INSTRUCTIONS FOR THE TASK. Look for the word "contacts" in the entries and copy every line where it shows up.

INFORMATION SUPPLIED.

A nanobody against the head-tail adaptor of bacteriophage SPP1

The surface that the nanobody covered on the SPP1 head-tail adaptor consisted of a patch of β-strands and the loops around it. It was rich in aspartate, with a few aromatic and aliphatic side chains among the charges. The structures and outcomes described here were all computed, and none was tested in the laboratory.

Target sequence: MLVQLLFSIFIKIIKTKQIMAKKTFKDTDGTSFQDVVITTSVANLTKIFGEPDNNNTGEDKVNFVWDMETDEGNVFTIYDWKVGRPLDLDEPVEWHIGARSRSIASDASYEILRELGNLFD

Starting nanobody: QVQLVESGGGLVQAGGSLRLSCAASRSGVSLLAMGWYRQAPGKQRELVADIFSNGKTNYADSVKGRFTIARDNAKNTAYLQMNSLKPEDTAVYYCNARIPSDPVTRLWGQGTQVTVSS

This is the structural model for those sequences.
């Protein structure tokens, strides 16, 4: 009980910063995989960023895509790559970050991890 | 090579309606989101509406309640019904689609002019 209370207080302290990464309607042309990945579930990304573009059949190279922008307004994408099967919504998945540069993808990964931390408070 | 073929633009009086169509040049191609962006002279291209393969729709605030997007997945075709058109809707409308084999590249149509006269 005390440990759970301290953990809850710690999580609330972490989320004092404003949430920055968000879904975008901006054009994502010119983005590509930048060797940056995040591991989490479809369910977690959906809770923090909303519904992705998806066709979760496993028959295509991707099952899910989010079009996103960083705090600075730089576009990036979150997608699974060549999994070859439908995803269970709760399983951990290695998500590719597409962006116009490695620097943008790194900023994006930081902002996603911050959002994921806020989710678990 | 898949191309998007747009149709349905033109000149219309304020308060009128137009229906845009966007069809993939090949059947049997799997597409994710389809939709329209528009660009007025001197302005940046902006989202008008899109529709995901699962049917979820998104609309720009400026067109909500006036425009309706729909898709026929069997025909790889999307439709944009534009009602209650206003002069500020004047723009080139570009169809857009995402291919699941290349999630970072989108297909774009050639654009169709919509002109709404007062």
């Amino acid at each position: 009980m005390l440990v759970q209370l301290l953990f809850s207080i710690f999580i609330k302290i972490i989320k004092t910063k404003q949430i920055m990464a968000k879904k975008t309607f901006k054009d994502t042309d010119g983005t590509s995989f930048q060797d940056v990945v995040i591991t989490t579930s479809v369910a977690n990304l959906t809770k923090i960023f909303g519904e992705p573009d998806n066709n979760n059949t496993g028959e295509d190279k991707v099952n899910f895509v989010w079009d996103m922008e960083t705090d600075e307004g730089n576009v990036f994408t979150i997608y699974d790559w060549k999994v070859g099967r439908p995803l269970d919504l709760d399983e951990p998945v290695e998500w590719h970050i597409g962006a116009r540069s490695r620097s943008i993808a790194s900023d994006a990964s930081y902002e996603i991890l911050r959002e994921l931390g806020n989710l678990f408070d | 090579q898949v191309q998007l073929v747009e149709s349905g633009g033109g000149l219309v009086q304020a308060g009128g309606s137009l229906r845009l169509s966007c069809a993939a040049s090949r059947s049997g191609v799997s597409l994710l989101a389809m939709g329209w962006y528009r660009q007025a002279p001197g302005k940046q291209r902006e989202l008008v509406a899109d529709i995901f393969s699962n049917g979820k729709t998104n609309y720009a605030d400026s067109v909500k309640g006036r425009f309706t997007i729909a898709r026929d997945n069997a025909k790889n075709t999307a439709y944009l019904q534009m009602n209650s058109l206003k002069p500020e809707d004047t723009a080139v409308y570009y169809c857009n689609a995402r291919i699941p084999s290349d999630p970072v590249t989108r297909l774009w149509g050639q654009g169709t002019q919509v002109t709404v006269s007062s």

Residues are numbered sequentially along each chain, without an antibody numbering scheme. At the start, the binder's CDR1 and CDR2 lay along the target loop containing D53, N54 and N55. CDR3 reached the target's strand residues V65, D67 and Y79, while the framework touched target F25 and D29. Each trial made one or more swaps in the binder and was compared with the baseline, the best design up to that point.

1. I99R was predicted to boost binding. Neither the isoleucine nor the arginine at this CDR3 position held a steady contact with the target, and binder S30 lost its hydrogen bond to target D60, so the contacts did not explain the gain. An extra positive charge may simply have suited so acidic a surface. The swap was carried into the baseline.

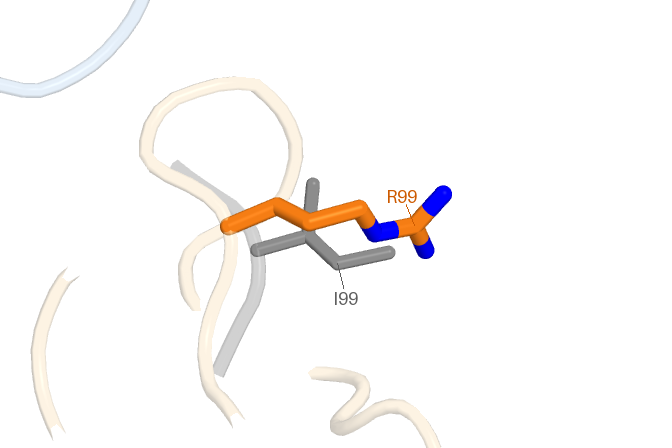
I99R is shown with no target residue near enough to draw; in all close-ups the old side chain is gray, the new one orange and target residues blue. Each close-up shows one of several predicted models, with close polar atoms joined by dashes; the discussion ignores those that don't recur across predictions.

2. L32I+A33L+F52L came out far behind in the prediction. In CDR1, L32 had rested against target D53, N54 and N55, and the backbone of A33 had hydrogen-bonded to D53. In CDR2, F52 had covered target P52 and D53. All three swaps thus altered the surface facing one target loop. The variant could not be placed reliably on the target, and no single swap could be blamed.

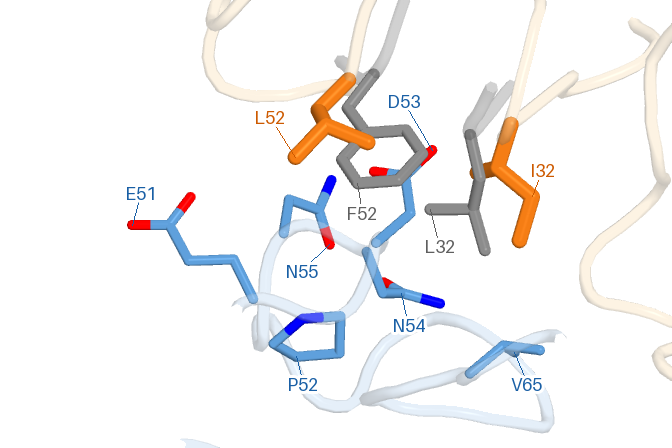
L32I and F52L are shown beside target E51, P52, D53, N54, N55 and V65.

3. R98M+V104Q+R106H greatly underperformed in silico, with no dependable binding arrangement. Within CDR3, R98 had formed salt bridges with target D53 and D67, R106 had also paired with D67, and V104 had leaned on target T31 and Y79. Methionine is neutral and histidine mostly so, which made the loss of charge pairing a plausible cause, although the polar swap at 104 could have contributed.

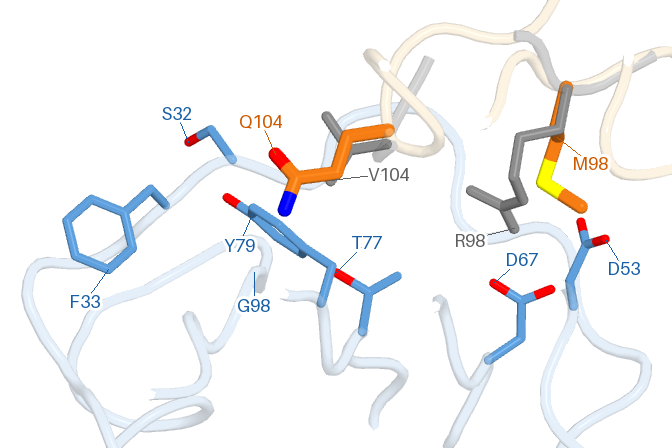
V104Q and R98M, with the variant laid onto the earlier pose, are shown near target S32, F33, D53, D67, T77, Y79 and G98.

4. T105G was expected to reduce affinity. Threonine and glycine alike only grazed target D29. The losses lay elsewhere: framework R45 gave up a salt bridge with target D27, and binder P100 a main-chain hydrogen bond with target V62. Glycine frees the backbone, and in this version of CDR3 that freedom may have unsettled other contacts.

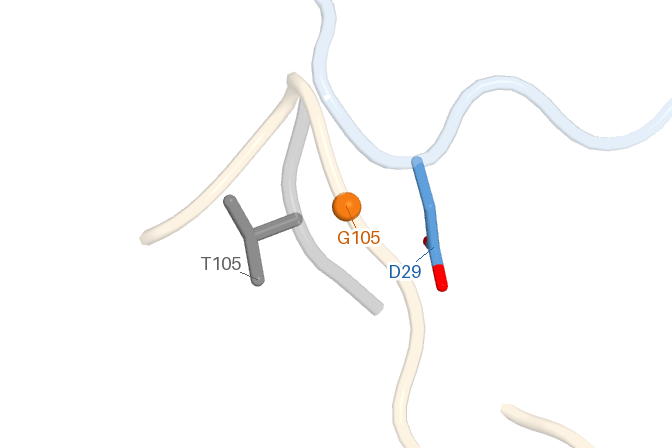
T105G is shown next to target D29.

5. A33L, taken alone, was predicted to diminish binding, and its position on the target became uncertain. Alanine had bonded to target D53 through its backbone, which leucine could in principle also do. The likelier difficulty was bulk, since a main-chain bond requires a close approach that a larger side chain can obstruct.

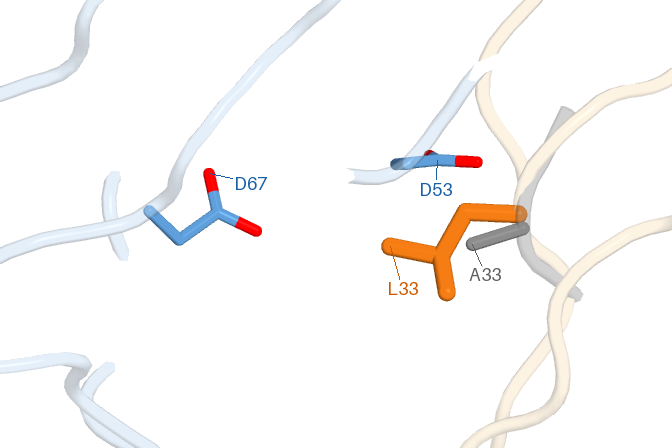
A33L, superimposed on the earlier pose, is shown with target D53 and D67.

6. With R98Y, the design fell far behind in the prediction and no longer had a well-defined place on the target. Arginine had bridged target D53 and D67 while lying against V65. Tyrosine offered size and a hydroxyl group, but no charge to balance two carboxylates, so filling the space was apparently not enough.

OUTPUT BELOW.
1. I99R was predicted to boost binding. Neither the isoleucine nor the arginine at this CDR3 position held a steady contact with the target, and binder S30 lost its hydrogen bond to target D60, so the contacts did not explain the gain. An extra positive charge may simply have suited so acidic a surface. The swap was carried into the baseline.
4. T105G was expected to reduce affinity. Threonine and glycine alike only grazed target D29. The losses lay elsewhere: framework R45 gave up a salt bridge with target D27, and binder P100 a main-chain hydrogen bond with target V62. Glycine frees the backbone, and in this version of CDR3 that freedom may have unsettled other contacts.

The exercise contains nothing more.